Aim of the task >>
Each line of the data below that includes the string "longer" must be copied.

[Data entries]

- - - - - - -

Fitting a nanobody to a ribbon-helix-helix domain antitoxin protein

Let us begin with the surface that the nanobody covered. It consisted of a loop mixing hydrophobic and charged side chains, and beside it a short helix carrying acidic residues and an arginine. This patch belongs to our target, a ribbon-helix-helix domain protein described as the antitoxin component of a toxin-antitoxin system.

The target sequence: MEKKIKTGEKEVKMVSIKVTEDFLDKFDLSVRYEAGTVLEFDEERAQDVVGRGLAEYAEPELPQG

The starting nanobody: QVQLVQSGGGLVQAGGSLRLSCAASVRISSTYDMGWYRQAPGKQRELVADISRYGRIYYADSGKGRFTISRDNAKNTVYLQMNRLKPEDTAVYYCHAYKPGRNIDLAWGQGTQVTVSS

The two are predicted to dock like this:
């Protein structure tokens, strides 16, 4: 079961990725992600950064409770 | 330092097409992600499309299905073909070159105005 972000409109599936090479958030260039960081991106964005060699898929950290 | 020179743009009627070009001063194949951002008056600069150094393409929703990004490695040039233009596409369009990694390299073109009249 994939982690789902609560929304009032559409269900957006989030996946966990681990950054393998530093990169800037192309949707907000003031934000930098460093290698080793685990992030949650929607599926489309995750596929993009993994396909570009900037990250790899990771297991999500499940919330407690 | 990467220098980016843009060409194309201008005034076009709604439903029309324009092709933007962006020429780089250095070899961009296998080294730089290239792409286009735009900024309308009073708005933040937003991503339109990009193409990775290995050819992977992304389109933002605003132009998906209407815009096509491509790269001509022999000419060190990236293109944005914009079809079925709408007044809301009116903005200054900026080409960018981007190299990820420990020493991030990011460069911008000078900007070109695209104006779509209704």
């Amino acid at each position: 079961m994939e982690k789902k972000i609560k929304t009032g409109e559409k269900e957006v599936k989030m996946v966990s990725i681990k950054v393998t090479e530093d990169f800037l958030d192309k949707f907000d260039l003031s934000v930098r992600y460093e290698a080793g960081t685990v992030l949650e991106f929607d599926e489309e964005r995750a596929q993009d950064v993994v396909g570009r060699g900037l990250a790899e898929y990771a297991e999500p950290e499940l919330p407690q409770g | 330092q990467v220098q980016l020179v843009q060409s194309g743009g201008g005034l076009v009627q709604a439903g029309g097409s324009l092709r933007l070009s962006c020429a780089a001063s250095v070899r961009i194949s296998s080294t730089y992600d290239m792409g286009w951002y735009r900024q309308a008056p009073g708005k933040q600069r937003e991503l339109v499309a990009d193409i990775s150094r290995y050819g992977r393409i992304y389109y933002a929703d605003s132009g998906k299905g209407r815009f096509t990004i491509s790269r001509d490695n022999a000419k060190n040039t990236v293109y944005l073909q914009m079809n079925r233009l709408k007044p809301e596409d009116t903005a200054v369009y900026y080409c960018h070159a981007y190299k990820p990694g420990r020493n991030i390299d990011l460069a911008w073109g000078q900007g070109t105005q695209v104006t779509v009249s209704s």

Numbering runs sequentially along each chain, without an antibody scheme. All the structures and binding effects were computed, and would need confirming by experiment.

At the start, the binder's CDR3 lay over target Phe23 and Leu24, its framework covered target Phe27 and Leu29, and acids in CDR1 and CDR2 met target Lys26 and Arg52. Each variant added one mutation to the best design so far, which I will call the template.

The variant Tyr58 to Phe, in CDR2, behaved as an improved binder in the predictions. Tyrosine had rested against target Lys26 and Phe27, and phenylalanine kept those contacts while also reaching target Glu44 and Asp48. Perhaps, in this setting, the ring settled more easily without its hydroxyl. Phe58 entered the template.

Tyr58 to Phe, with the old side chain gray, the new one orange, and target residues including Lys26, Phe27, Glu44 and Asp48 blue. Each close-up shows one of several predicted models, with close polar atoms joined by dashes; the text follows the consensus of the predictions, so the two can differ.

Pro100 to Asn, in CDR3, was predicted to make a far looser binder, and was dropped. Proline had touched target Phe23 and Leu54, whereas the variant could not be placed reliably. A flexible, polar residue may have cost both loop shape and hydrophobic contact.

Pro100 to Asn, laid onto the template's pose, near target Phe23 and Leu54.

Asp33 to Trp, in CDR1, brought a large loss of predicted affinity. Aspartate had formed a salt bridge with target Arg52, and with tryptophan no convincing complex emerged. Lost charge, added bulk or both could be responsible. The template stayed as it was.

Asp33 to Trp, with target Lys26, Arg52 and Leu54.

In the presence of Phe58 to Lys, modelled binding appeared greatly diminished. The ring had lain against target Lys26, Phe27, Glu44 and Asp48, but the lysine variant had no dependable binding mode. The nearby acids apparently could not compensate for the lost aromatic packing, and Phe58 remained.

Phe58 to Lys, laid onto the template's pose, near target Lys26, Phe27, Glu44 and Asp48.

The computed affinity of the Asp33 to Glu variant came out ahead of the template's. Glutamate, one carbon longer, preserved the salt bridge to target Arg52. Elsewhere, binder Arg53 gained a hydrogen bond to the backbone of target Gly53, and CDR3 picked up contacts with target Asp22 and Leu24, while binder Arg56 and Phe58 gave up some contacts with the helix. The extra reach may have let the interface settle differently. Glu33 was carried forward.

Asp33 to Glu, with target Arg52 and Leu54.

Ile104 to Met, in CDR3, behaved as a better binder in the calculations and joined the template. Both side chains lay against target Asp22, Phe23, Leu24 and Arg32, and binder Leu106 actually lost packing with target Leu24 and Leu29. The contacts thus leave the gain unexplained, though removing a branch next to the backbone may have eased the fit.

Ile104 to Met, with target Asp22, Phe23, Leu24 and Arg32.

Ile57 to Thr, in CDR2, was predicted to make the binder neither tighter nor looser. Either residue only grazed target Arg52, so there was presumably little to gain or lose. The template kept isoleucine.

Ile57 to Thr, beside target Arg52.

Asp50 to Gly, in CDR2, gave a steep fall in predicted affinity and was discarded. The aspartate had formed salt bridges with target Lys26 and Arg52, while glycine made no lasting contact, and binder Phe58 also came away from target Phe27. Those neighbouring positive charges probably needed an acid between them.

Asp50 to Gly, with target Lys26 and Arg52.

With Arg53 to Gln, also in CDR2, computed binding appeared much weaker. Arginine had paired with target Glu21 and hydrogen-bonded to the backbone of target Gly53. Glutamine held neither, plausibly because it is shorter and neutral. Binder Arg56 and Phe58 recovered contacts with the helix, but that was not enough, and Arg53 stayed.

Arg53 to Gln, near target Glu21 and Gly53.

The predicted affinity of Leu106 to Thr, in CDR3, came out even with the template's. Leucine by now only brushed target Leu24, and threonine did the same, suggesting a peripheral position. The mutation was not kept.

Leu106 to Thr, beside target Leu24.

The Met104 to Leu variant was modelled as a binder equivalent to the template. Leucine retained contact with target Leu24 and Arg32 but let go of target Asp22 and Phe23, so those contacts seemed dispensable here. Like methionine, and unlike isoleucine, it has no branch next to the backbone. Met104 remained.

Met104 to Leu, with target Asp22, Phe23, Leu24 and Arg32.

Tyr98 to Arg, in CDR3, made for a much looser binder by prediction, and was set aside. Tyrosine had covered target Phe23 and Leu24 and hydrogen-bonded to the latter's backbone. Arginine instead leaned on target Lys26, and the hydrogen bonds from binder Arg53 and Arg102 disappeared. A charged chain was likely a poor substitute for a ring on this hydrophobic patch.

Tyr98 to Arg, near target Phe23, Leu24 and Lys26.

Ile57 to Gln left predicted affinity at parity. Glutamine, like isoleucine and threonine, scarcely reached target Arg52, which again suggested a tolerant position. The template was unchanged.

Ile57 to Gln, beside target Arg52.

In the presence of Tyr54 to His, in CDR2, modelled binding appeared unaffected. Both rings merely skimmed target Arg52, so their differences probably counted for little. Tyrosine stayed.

- - - - - - -

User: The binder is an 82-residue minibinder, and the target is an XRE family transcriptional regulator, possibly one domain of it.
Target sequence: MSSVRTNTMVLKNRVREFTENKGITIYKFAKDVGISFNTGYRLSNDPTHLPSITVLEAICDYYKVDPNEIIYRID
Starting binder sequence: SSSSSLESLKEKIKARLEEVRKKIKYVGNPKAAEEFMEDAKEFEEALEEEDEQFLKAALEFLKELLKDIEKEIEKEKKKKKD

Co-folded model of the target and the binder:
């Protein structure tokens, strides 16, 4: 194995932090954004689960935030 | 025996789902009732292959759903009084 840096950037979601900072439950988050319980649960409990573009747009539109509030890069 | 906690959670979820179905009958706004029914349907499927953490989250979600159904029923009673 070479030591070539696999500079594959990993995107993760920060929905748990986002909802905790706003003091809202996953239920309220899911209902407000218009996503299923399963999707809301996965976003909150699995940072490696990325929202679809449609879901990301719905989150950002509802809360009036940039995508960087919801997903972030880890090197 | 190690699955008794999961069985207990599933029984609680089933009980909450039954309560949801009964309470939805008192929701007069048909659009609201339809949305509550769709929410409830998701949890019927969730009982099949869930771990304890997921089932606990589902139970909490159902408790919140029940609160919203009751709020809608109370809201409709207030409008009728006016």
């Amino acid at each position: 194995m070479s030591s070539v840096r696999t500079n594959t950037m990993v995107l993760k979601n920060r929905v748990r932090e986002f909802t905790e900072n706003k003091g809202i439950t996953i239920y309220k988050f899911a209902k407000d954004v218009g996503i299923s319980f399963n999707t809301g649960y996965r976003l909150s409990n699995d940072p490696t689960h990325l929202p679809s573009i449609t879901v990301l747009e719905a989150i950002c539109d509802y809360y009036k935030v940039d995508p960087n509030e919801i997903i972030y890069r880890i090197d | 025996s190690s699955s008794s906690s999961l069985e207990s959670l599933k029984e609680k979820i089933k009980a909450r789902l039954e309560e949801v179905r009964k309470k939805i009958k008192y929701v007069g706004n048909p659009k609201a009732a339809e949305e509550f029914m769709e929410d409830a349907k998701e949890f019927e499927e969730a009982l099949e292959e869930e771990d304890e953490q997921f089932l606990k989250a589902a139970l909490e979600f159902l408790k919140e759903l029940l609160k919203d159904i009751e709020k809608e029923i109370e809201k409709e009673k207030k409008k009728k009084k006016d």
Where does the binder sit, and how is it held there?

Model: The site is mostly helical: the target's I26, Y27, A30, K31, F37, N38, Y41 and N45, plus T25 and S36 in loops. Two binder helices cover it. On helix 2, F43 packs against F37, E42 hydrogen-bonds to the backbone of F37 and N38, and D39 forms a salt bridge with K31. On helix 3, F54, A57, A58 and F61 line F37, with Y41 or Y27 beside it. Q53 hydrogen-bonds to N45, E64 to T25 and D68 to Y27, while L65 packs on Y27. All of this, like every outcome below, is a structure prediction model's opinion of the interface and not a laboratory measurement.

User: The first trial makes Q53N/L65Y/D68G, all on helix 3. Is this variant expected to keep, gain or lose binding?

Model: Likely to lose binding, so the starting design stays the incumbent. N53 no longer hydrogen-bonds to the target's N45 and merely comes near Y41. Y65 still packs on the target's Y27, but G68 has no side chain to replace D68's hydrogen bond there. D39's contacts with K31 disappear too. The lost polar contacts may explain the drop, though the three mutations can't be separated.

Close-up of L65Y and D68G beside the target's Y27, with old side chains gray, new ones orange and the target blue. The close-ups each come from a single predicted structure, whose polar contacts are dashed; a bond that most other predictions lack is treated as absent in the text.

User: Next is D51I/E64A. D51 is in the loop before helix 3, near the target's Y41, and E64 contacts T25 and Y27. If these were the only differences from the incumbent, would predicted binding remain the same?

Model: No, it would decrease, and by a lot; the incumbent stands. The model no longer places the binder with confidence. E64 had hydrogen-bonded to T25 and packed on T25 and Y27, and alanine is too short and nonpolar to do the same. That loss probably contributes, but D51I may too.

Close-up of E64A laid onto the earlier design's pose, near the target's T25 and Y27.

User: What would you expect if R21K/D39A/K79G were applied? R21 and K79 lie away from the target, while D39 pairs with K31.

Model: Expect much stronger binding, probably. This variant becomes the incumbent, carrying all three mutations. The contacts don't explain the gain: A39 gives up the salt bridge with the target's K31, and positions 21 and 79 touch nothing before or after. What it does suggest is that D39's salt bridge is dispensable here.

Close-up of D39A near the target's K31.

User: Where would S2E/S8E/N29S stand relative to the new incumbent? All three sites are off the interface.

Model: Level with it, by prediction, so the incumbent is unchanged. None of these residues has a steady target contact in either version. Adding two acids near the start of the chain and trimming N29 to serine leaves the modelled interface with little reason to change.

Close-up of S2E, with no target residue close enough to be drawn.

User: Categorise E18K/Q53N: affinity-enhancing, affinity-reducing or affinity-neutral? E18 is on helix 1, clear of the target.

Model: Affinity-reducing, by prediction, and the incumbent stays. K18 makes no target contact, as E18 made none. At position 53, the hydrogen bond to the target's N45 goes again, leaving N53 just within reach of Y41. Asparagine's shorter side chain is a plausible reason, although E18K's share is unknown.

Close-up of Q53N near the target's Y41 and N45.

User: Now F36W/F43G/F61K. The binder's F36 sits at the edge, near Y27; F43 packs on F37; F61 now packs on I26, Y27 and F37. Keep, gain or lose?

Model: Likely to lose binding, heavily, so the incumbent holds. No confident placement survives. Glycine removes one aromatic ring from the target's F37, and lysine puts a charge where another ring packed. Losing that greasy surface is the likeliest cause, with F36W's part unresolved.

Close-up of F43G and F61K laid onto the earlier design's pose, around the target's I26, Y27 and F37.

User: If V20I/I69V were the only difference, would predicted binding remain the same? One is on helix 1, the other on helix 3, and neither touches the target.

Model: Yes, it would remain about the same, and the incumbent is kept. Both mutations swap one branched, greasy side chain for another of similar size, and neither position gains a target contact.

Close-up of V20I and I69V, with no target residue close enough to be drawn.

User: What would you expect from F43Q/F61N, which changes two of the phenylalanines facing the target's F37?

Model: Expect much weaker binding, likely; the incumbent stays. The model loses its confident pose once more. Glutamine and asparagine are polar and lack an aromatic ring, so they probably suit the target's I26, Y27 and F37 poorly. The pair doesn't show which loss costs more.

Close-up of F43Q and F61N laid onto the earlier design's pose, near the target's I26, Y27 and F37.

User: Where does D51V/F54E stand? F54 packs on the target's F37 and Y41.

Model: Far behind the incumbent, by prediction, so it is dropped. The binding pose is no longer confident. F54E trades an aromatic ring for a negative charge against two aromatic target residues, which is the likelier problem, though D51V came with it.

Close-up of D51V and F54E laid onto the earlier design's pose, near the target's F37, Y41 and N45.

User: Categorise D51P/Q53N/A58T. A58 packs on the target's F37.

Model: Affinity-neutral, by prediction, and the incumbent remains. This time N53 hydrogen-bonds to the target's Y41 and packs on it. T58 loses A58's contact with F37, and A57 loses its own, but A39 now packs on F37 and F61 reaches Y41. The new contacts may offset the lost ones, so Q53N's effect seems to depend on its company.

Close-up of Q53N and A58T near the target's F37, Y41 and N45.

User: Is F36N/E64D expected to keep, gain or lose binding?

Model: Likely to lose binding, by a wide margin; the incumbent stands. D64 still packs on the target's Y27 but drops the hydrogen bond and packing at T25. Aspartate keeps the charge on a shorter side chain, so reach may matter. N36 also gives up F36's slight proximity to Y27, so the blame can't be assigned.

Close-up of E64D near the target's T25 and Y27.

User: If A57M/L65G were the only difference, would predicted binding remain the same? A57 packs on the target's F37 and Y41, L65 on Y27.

- - - - - - -

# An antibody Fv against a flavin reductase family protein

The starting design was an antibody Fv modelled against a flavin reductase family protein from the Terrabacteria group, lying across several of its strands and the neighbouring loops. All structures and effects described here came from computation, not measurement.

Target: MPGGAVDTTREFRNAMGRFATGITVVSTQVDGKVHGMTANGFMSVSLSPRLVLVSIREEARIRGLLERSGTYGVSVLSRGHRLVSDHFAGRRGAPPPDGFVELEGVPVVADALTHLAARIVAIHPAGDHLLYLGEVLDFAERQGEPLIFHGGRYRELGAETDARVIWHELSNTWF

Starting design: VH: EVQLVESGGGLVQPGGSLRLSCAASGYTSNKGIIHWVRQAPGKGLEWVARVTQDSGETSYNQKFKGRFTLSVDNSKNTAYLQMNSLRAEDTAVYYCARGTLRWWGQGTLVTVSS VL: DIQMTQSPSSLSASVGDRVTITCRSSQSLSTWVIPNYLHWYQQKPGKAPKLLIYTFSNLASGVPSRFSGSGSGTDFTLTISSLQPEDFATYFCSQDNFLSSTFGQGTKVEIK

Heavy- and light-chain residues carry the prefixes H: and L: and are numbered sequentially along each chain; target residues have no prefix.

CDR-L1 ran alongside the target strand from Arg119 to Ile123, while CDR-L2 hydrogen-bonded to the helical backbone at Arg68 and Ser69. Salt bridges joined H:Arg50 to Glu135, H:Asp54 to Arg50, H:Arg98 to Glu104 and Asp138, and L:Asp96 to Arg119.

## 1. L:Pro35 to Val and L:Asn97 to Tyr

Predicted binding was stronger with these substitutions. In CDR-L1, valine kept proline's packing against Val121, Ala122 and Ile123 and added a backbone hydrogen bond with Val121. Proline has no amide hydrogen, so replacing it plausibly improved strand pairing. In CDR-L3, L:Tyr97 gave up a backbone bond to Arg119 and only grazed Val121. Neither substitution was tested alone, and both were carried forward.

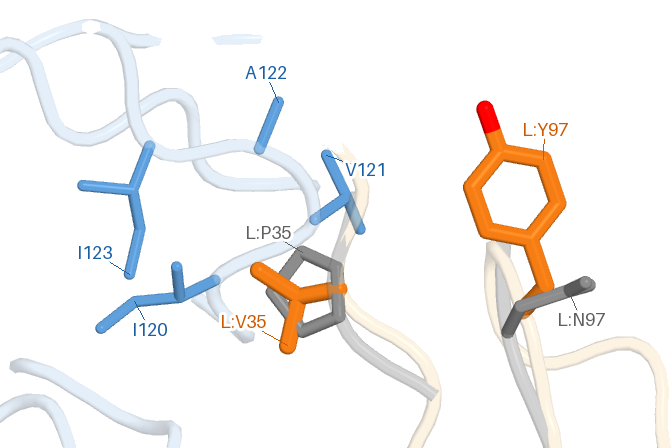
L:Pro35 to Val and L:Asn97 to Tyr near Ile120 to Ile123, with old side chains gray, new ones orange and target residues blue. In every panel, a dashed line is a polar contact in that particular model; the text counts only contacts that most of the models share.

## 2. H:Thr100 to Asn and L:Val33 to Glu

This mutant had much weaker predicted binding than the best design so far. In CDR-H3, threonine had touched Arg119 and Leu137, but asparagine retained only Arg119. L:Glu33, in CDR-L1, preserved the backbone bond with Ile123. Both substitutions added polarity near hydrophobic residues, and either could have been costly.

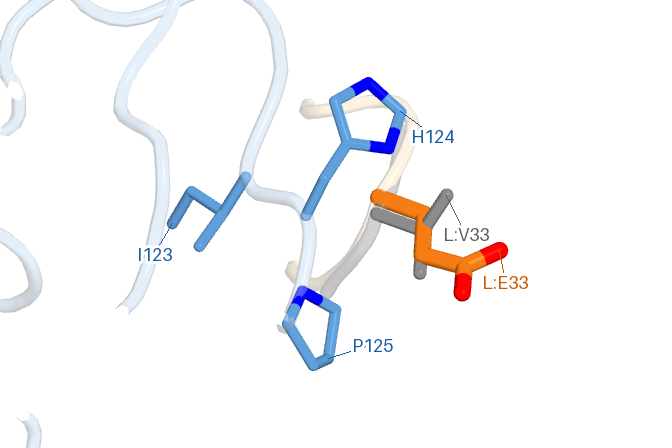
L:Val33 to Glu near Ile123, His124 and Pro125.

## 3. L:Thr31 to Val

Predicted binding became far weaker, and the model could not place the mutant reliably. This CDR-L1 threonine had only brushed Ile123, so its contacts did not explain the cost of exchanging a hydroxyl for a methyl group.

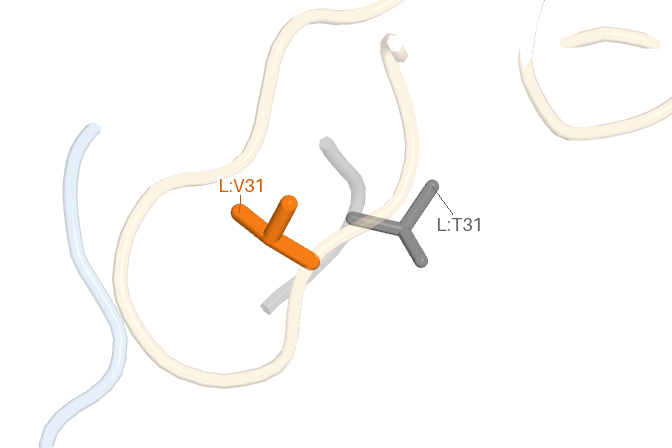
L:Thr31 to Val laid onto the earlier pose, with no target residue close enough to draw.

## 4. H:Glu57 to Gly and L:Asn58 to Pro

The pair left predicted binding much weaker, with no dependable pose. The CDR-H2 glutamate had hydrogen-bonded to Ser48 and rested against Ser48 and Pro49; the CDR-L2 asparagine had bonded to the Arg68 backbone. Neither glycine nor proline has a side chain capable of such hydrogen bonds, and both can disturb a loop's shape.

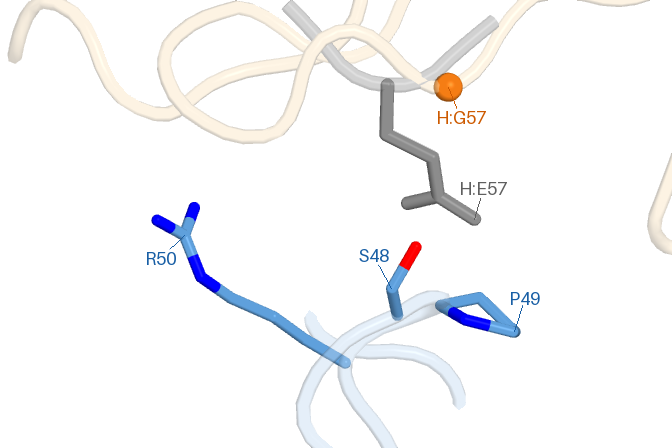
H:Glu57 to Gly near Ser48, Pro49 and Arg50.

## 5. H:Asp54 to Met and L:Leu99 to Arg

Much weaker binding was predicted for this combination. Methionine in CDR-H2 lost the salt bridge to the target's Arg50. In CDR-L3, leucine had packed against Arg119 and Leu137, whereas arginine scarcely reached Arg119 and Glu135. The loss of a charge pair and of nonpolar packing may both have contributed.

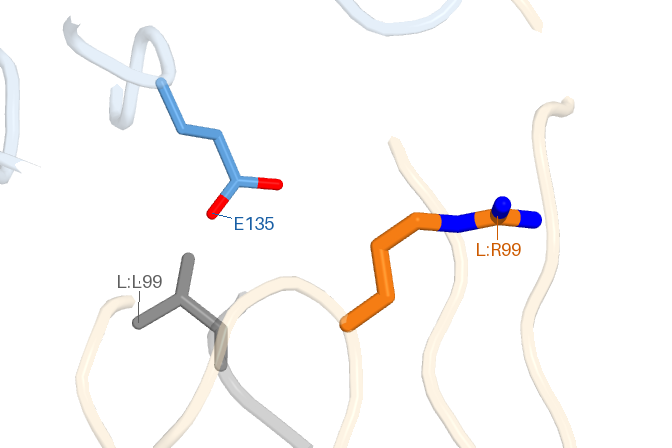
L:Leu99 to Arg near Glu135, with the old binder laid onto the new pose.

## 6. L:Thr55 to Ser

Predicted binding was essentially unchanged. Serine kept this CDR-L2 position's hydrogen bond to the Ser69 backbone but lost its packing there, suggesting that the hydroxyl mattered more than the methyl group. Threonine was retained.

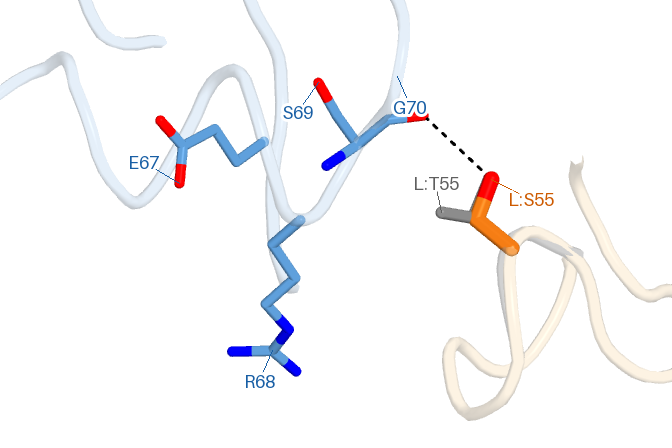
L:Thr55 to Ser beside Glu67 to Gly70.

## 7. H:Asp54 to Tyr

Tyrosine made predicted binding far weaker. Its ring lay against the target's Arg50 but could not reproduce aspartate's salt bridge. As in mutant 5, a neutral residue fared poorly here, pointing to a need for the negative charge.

- - - - - - -

Reply to the exercise >>
The computed affinity of the Asp33 to Glu variant came out ahead of the template's. Glutamate, one carbon longer, preserved the salt bridge to target Arg52. Elsewhere, binder Arg53 gained a hydrogen bond to the backbone of target Gly53, and CDR3 picked up contacts with target Asp22 and Leu24, while binder Arg56 and Phe58 gave up some contacts with the helix. The extra reach may have let the interface settle differently. Glu33 was carried forward.
Model: Likely to lose binding, so the starting design stays the incumbent. N53 no longer hydrogen-bonds to the target's N45 and merely comes near Y41. Y65 still packs on the target's Y27, but G68 has no side chain to replace D68's hydrogen bond there. D39's contacts with K31 disappear too. The lost polar contacts may explain the drop, though the three mutations can't be separated.
Model: No, it would decrease, and by a lot; the incumbent stands. The model no longer places the binder with confidence. E64 had hydrogen-bonded to T25 and packed on T25 and Y27, and alanine is too short and nonpolar to do the same. That loss probably contributes, but D51I may too.
Model: Far behind the incumbent, by prediction, so it is dropped. The binding pose is no longer confident. F54E trades an aromatic ring for a negative charge against two aromatic target residues, which is the likelier problem, though D51V came with it.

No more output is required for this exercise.